Alsius Corporation Completes Sale of Assets to ZOLL Medical Corporation


IRVINE, Calif., May 5, 2009 (GLOBE NEWSWIRE) -- Alsius Corporation (Nasdaq:ALUS) announced today that it completed the sale of its assets constituting its intravascular temperature management device business to a wholly-owned subsidiary of ZOLL Medical Corporation (Nasdaq:ZOLL) for a purchase price of $12 million in cash.
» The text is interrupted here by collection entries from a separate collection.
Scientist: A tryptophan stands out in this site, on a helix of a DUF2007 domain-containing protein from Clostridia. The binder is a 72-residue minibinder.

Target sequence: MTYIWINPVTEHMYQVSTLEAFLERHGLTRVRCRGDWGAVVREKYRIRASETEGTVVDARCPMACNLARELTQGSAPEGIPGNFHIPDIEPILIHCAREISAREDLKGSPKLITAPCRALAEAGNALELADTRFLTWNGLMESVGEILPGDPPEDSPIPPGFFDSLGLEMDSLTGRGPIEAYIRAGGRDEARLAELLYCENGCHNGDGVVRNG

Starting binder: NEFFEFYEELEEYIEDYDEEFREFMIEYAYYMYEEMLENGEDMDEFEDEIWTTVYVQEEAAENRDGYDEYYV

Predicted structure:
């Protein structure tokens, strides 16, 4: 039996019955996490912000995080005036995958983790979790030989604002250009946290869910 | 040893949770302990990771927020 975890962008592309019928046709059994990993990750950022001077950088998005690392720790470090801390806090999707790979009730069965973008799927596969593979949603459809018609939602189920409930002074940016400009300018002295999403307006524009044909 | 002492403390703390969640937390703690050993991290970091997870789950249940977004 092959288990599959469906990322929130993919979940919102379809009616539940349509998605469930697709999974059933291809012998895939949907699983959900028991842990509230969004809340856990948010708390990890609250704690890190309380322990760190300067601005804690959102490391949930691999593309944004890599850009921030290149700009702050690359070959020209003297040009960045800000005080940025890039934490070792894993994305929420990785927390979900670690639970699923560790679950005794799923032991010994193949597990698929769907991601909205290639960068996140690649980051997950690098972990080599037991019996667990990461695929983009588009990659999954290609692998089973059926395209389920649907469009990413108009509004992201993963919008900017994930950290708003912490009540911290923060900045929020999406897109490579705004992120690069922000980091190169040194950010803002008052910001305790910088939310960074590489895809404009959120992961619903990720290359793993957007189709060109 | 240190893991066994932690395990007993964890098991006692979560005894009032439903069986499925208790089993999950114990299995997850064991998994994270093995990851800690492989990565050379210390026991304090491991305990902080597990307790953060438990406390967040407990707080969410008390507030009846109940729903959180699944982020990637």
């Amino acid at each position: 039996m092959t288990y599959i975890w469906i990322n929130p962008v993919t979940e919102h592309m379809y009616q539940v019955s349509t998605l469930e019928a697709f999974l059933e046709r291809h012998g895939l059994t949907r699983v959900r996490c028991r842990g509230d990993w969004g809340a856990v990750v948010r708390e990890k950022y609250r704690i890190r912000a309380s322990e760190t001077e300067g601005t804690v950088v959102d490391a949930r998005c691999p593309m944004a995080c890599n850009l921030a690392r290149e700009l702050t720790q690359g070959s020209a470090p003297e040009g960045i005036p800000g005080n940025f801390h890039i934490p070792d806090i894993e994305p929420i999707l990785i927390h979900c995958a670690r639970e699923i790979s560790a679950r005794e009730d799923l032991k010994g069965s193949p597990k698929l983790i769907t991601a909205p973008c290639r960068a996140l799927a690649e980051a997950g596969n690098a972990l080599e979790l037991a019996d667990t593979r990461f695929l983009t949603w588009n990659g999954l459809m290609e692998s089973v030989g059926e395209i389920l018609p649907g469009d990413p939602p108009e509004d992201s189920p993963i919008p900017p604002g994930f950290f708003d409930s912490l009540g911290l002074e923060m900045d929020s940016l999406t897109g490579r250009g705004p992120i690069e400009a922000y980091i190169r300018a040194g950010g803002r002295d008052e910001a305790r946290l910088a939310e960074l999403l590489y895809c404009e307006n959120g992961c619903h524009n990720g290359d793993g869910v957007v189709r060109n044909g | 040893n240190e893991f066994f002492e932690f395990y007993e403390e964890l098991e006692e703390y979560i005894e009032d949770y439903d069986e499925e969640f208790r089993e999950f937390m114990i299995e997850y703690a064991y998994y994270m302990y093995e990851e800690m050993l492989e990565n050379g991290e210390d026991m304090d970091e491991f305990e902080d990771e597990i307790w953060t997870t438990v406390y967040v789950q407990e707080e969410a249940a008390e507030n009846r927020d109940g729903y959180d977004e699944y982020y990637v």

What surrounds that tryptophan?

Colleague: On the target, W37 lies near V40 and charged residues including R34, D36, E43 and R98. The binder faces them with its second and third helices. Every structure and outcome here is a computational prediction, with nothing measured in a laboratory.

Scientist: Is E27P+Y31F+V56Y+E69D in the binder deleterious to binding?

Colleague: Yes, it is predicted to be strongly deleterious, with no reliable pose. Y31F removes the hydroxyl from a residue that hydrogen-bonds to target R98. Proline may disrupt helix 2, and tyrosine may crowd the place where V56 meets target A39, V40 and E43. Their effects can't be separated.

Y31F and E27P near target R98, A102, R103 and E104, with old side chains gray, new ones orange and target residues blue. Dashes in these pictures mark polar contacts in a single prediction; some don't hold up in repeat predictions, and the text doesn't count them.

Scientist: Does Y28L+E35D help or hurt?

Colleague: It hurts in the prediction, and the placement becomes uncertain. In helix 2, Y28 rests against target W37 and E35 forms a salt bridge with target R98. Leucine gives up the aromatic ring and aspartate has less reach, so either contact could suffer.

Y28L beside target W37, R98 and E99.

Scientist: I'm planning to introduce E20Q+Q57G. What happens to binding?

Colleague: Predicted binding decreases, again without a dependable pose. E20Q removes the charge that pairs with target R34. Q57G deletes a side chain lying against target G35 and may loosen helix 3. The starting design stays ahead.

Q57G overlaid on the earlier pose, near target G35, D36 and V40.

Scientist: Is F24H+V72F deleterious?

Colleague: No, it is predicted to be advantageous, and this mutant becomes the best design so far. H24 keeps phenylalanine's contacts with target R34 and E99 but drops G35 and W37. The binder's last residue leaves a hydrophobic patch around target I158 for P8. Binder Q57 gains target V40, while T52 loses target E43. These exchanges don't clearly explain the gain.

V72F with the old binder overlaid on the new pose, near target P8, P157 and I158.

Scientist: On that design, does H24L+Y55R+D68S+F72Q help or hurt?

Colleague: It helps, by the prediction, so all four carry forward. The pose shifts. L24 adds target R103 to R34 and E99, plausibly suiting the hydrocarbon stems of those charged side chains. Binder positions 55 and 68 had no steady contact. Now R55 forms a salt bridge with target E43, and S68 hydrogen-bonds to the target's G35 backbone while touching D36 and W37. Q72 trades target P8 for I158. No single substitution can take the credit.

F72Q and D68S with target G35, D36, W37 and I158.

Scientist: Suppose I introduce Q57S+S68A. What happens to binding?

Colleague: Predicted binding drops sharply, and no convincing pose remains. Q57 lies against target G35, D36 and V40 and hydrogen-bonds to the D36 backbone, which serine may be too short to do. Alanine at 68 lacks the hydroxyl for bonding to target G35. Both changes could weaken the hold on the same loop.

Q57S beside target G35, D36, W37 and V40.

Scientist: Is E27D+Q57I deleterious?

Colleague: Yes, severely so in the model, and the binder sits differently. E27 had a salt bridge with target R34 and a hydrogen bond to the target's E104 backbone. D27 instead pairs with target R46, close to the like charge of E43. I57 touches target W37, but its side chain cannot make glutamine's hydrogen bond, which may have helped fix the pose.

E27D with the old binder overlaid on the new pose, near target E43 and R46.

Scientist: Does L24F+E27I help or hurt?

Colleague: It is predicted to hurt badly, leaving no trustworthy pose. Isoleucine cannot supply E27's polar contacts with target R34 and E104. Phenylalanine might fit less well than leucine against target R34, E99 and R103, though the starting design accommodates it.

William Worthen, Alsius' President and Chief Executive Officer, stated, "The state of the financial markets made it very difficult to continue to finance Alsius as a stand-alone entity, and we believe the sale to ZOLL was the best solution for our stockholders. ZOLL's knowledge of critical care products and financial strength should ensure that Alsius' temperature management solutions continue to be supported."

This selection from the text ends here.